** Problem to solve **
Within the lines below, find those that hold the string "chain" and copy each one.

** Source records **
= = =
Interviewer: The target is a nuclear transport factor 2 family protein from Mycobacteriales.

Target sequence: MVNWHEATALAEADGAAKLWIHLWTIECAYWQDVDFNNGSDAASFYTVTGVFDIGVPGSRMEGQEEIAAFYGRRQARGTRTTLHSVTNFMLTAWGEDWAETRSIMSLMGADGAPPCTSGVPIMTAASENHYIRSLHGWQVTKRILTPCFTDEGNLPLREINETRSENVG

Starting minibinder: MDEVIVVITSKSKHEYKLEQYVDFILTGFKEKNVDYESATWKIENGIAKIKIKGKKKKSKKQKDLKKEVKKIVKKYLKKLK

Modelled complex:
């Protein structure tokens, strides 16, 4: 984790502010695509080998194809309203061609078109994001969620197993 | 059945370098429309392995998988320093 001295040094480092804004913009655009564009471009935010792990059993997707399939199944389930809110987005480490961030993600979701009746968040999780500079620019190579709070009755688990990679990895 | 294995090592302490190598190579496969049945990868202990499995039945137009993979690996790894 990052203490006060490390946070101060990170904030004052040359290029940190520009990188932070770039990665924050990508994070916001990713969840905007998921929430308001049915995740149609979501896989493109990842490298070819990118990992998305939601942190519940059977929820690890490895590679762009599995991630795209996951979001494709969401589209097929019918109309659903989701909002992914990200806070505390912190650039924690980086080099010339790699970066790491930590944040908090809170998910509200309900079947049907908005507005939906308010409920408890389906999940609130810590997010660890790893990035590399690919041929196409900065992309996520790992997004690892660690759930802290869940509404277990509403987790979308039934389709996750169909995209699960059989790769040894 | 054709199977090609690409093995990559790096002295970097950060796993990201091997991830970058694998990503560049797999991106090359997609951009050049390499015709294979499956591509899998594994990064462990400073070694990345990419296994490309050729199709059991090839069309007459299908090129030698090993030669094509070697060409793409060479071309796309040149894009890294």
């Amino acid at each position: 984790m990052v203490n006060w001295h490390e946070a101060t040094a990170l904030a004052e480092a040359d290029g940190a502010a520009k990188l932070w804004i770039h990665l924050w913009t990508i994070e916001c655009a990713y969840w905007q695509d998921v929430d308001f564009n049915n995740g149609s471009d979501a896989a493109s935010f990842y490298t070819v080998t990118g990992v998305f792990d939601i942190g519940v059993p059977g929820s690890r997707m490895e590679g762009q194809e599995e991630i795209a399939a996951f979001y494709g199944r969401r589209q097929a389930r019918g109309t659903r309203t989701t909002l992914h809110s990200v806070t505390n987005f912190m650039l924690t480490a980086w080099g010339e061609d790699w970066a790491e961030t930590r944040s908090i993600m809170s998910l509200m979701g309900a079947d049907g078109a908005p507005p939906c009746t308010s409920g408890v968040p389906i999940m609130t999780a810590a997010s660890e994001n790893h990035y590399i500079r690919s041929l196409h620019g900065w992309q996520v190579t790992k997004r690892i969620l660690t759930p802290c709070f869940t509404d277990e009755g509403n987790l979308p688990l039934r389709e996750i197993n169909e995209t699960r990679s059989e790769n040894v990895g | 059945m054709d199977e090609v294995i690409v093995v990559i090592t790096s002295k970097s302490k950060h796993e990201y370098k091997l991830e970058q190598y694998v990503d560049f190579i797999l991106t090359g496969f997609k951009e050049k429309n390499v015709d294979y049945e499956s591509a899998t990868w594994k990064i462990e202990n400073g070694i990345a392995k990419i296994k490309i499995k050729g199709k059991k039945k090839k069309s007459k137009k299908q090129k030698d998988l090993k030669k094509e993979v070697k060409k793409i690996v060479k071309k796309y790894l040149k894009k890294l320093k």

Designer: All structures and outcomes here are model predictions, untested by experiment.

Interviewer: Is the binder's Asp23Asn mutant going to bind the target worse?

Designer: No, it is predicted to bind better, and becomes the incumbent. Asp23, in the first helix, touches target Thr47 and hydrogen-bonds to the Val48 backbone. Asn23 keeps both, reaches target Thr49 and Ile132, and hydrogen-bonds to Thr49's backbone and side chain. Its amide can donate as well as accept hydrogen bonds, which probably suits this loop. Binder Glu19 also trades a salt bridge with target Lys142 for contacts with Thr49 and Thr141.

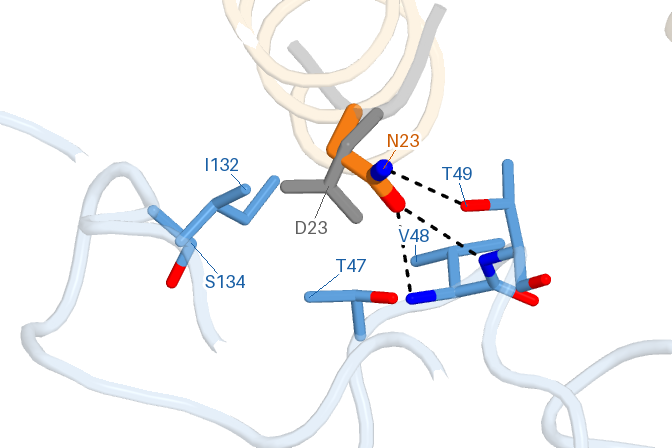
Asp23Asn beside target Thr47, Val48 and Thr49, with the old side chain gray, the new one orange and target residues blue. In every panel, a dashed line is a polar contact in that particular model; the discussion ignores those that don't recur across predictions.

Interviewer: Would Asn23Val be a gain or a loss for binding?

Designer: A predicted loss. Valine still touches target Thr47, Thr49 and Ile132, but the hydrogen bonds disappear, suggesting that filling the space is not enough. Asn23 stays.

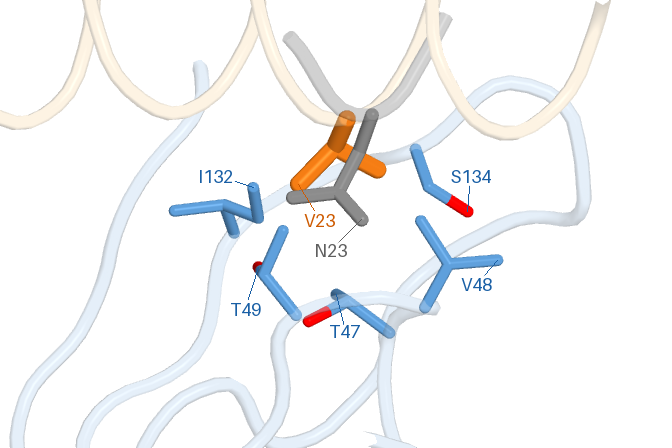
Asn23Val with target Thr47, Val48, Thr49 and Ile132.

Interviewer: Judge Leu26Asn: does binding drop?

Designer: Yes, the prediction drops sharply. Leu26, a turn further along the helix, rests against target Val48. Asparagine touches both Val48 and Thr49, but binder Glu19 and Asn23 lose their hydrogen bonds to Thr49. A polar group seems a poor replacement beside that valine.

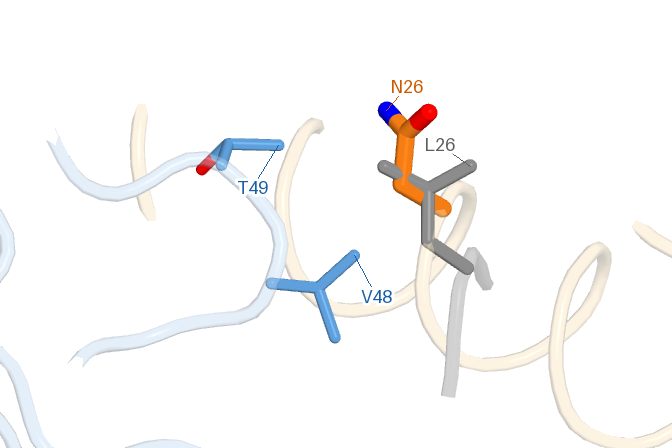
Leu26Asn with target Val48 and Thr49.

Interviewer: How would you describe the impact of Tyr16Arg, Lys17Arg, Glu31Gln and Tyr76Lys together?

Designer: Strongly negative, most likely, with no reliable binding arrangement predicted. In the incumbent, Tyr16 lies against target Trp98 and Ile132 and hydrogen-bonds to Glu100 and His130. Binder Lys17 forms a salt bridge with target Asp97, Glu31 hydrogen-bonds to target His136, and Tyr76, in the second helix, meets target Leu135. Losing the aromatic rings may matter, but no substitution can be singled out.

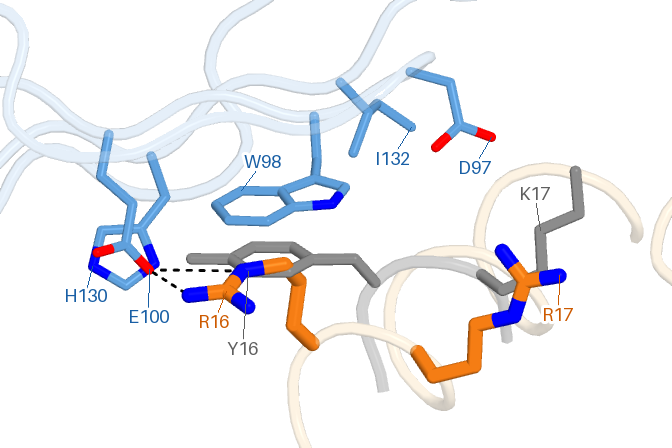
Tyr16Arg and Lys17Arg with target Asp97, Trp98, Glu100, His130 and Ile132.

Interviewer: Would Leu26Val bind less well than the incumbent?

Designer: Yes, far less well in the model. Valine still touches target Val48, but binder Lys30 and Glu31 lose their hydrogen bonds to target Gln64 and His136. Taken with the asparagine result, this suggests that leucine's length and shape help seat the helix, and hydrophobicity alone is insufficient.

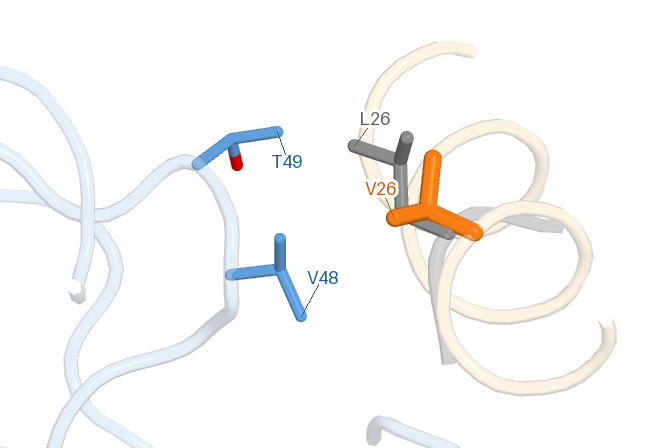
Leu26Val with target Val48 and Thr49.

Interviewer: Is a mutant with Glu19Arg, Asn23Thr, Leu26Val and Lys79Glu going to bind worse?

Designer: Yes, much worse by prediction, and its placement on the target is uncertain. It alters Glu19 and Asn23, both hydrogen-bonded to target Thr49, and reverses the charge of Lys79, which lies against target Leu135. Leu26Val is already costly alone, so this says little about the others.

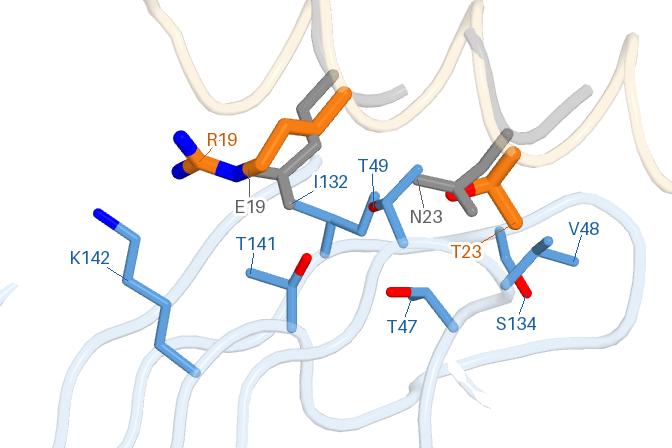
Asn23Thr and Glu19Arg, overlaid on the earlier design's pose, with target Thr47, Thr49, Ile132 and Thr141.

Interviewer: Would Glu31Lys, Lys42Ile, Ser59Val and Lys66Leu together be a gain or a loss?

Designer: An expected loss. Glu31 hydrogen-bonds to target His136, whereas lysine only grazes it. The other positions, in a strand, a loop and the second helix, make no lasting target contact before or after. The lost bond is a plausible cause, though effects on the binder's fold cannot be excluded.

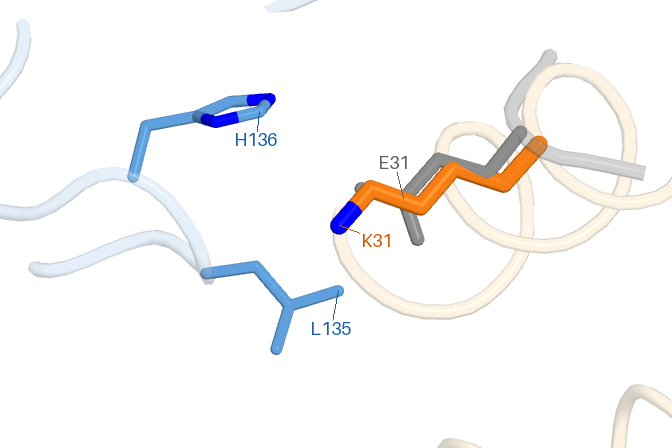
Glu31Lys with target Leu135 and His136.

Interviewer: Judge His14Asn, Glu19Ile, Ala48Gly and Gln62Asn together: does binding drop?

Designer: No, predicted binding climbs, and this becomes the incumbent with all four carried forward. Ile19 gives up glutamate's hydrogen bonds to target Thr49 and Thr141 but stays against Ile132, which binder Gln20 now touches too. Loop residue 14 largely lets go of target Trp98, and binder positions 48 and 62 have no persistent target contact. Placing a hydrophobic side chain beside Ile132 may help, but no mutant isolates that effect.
= = =
** Your response **
Designer: No, it is predicted to bind better, and becomes the incumbent. Asp23, in the first helix, touches target Thr47 and hydrogen-bonds to the Val48 backbone. Asn23 keeps both, reaches target Thr49 and Ile132, and hydrogen-bonds to Thr49's backbone and side chain. Its amide can donate as well as accept hydrogen bonds, which probably suits this loop. Binder Glu19 also trades a salt bridge with target Lys142 for contacts with Thr49 and Thr141.
Asp23Asn beside target Thr47, Val48 and Thr49, with the old side chain gray, the new one orange and target residues blue. In every panel, a dashed line is a polar contact in that particular model; the discussion ignores those that don't recur across predictions.
Designer: No, predicted binding climbs, and this becomes the incumbent with all four carried forward. Ile19 gives up glutamate's hydrogen bonds to target Thr49 and Thr141 but stays against Ile132, which binder Gln20 now touches too. Loop residue 14 largely lets go of target Trp98, and binder positions 48 and 62 have no persistent target contact. Placing a hydrophobic side chain beside Ile132 may help, but no mutant isolates that effect.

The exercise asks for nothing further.